• **Your task**
What do the lines from the top of the data through the line with "structure tokens, strides" say? Quote them exactly and include both ends.

== Segment start ==

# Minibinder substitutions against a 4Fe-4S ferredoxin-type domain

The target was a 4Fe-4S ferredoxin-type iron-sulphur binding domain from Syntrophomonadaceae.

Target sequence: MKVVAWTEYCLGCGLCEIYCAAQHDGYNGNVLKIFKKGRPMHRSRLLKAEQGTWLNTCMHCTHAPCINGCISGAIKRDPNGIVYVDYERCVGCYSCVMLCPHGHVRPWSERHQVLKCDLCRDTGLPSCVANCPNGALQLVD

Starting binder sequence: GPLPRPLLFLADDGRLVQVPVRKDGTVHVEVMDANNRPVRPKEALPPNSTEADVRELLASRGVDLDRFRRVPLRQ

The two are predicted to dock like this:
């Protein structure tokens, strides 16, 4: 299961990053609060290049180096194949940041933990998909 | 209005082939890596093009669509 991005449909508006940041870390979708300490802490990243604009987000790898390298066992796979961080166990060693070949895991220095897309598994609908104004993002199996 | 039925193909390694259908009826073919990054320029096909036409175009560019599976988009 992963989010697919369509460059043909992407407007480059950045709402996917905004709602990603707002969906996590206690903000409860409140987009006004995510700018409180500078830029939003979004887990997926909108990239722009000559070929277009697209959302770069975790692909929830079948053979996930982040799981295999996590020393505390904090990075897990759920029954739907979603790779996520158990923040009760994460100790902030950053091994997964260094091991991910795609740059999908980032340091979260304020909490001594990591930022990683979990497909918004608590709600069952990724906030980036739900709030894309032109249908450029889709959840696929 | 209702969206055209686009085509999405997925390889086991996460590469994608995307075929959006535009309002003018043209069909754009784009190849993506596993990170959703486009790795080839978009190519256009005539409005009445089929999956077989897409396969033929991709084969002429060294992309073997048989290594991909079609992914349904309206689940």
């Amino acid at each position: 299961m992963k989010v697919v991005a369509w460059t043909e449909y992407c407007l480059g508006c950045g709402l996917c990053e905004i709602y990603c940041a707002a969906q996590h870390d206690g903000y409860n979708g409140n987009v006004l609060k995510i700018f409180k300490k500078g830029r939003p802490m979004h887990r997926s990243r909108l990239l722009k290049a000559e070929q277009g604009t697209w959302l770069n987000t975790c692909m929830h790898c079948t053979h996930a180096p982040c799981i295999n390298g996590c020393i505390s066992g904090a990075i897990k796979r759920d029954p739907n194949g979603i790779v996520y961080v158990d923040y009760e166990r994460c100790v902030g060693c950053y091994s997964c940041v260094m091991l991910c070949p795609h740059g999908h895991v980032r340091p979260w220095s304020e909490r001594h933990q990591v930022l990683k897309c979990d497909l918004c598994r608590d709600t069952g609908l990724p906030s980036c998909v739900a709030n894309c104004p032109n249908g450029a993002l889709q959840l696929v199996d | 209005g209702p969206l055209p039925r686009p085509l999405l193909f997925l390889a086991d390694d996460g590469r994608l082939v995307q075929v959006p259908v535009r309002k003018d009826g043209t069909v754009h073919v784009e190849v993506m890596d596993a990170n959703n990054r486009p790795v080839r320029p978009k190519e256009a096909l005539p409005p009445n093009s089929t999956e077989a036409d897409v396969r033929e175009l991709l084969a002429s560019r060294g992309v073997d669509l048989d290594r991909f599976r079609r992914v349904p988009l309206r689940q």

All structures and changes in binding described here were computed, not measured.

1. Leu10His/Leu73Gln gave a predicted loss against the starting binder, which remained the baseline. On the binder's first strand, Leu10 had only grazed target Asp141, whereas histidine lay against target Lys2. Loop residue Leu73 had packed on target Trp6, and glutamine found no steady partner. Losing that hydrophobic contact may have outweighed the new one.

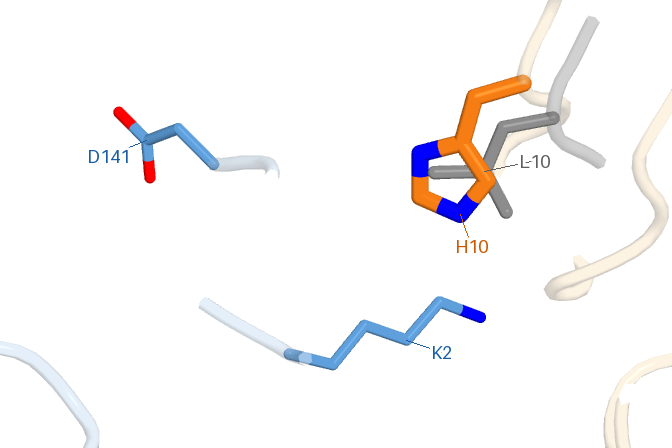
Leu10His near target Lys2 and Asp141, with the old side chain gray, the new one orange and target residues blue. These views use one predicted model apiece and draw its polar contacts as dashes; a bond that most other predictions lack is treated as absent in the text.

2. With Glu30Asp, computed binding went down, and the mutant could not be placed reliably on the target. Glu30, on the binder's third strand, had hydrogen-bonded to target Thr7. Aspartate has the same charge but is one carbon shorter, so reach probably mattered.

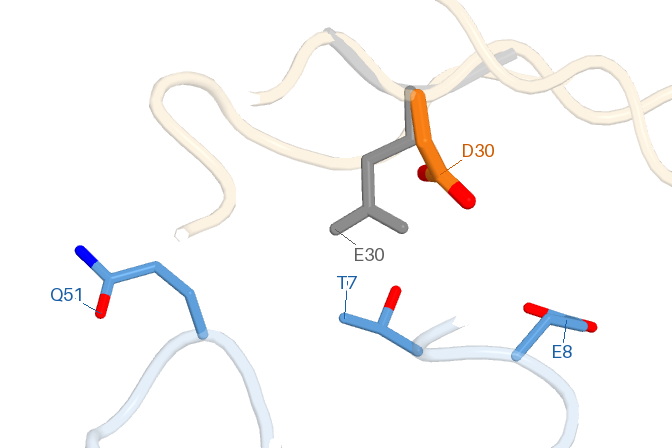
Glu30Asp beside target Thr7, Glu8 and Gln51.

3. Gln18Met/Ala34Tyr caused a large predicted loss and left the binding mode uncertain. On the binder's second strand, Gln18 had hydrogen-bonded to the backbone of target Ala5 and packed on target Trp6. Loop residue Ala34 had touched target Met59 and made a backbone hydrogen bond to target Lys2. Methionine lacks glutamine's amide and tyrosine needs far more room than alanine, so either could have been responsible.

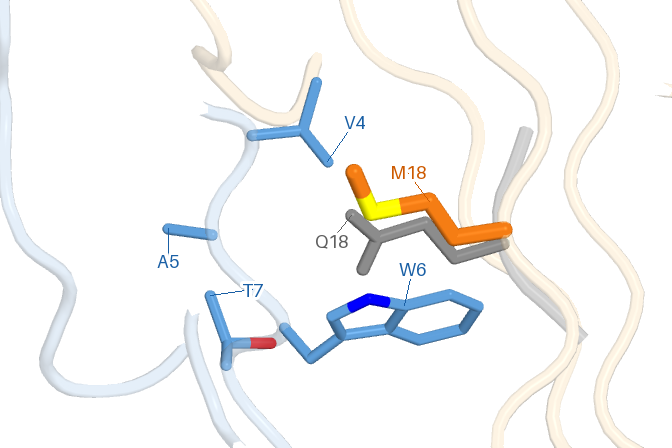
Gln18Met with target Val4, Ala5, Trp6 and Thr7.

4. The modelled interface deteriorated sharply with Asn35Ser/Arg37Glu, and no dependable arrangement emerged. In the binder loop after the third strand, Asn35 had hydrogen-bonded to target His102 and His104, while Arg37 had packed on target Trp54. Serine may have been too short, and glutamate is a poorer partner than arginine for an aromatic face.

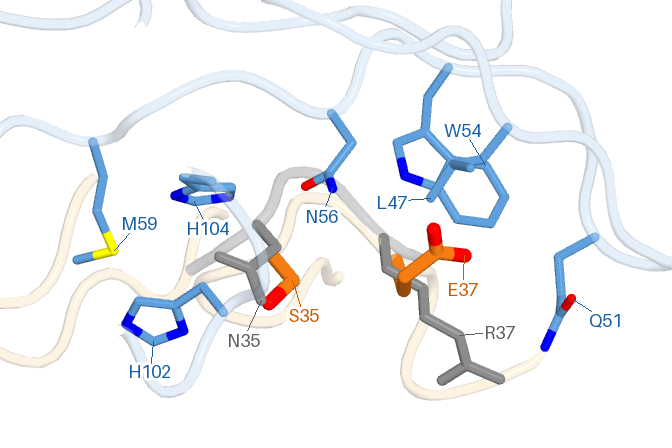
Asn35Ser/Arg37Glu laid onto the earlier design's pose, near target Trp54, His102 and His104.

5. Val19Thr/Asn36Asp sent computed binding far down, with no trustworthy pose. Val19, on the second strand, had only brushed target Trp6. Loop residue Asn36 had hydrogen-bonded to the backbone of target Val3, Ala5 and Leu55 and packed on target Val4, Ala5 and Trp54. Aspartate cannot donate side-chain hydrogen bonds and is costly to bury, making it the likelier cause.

== Segment end ==

• **Response area**
# Minibinder substitutions against a 4Fe-4S ferredoxin-type domain

The target was a 4Fe-4S ferredoxin-type iron-sulphur binding domain from Syntrophomonadaceae.

Target sequence: MKVVAWTEYCLGCGLCEIYCAAQHDGYNGNVLKIFKKGRPMHRSRLLKAEQGTWLNTCMHCTHAPCINGCISGAIKRDPNGIVYVDYERCVGCYSCVMLCPHGHVRPWSERHQVLKCDLCRDTGLPSCVANCPNGALQLVD

Starting binder sequence: GPLPRPLLFLADDGRLVQVPVRKDGTVHVEVMDANNRPVRPKEALPPNSTEADVRELLASRGVDLDRFRRVPLRQ

The two are predicted to dock like this:
């Protein structure tokens, strides 16, 4: 299961990053609060290049180096194949940041933990998909 | 209005082939890596093009669509 991005449909508006940041870390979708300490802490990243604009987000790898390298066992796979961080166990060693070949895991220095897309598994609908104004993002199996 | 039925193909390694259908009826073919990054320029096909036409175009560019599976988009 992963989010697919369509460059043909992407407007480059950045709402996917905004709602990603707002969906996590206690903000409860409140987009006004995510700018409180500078830029939003979004887990997926909108990239722009000559070929277009697209959302770069975790692909929830079948053979996930982040799981295999996590020393505390904090990075897990759920029954739907979603790779996520158990923040009760994460100790902030950053091994997964260094091991991910795609740059999908980032340091979260304020909490001594990591930022990683979990497909918004608590709600069952990724906030980036739900709030894309032109249908450029889709959840696929 | 209702969206055209686009085509999405997925390889086991996460590469994608995307075929959006535009309002003018043209069909754009784009190849993506596993990170959703486009790795080839978009190519256009005539409005009445089929999956077989897409396969033929991709084969002429060294992309073997048989290594991909079609992914349904309206689940």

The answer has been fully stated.